Is there anything important we haven't covered about the proposed retirement security rule that you think CPA financial planners would benefit from knowing?

Hauser: Well, I just want to emphasize the policy goals we're trying to promote here, which is how vitally important it is to people that they get good advice on how to invest for retirement. When ERISA was first enacted in 1974, everybody was in a defined benefit plan to the extent they had a plan, and those investments were managed by professional money managers. We've gone from that to the world we have today, where there's just a bewildering array of stuff people can invest in. There's a lot of complexity to these investments. You know, a lot of the annuity products out there are quite complicated. They can be quite beneficial to people, but they're also quite complicated, and a lot of these investments have pretty significant conflicts of interest associated with them. You know, people are getting incentivized to recommend one thing rather than another thing.

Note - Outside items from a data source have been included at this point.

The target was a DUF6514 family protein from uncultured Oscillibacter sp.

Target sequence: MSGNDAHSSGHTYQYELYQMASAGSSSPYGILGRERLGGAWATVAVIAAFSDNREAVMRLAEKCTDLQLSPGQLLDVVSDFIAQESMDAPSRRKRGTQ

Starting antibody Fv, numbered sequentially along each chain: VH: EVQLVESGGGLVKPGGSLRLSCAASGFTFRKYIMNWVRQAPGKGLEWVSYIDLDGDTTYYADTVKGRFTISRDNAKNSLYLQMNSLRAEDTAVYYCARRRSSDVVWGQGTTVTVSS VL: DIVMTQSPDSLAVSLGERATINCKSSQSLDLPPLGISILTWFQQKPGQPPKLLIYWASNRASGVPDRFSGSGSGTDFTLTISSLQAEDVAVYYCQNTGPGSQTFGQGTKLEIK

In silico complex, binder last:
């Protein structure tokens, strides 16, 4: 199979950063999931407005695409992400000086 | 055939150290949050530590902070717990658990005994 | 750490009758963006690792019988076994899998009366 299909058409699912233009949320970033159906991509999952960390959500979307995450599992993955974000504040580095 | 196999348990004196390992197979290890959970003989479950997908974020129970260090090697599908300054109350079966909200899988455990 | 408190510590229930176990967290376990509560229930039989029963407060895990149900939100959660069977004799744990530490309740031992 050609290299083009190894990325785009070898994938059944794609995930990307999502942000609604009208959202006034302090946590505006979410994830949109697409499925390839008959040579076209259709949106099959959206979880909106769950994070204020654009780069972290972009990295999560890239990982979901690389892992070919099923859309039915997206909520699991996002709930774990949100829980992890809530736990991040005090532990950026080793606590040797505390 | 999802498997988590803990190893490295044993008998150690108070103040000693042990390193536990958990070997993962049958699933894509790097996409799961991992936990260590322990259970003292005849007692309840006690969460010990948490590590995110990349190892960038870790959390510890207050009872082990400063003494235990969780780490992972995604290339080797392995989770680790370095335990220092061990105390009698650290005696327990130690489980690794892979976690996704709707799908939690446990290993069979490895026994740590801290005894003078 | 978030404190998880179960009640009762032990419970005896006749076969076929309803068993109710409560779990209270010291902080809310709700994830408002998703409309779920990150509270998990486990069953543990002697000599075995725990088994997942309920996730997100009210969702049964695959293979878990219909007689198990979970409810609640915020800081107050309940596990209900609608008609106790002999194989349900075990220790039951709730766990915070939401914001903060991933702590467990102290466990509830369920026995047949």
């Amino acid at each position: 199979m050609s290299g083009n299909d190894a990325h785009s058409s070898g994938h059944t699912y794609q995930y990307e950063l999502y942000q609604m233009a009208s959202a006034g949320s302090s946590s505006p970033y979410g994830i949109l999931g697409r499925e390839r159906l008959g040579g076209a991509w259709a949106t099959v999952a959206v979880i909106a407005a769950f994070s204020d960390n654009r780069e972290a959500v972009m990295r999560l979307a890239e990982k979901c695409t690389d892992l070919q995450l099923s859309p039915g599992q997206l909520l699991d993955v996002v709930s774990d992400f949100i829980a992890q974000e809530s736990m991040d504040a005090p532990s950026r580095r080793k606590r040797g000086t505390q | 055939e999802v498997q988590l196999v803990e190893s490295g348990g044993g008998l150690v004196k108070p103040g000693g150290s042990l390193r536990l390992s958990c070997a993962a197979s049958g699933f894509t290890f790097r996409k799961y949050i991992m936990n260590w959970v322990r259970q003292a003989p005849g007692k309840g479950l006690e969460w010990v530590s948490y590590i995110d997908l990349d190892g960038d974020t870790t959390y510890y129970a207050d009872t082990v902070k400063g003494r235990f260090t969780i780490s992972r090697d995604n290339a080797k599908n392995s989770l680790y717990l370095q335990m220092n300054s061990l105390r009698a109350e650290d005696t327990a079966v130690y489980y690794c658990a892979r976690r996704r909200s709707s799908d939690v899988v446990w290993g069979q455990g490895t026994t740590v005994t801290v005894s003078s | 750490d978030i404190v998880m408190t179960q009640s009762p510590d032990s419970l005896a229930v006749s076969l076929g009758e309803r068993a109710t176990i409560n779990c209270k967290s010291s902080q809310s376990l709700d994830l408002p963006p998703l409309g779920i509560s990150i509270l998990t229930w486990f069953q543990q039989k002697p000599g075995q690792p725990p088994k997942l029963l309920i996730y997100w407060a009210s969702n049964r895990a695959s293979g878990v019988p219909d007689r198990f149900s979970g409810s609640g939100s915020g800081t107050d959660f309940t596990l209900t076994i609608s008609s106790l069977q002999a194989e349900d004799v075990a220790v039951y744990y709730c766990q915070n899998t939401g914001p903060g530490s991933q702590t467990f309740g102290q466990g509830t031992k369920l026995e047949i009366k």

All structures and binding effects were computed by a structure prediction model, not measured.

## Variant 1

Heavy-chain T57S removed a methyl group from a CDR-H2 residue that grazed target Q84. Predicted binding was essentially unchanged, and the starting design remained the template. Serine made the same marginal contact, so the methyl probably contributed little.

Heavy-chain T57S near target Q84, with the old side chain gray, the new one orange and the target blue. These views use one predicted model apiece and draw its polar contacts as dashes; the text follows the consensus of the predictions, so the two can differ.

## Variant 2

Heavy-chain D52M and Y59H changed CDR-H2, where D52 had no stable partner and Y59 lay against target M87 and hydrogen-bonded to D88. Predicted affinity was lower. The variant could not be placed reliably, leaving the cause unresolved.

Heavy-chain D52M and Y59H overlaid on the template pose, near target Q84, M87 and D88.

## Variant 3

All this rule is trying to do is make sure that professionals recognize the importance of their retirement advice. There's a whole world of people who aren't expert in financial matters who are dependent on these investment professionals getting it right. And I think they're better served and this whole marketplace is going to be better served if people just take the role seriously and adhere to those basic principles of prudence and loyalty and candor and not overcharging folks. And that's not all that much to ask of folks who are in a subsidized marketplace. I mean there are significant tax advantages that go with these retirement investments. It's not too much to ask in exchange that they put the investor's interest first and look out for people in what are really hard decisions. 

[Editor's note: CPA financial planners are subject to similar professional ethical requirements, and additional ones, under state accountancy laws, the AICPA Code of Professional Conduct, and the AICPA Statement on Standards in Personal Financial Planning Services.]

DOL held a public hearing on the proposed retirement security rule in mid-December.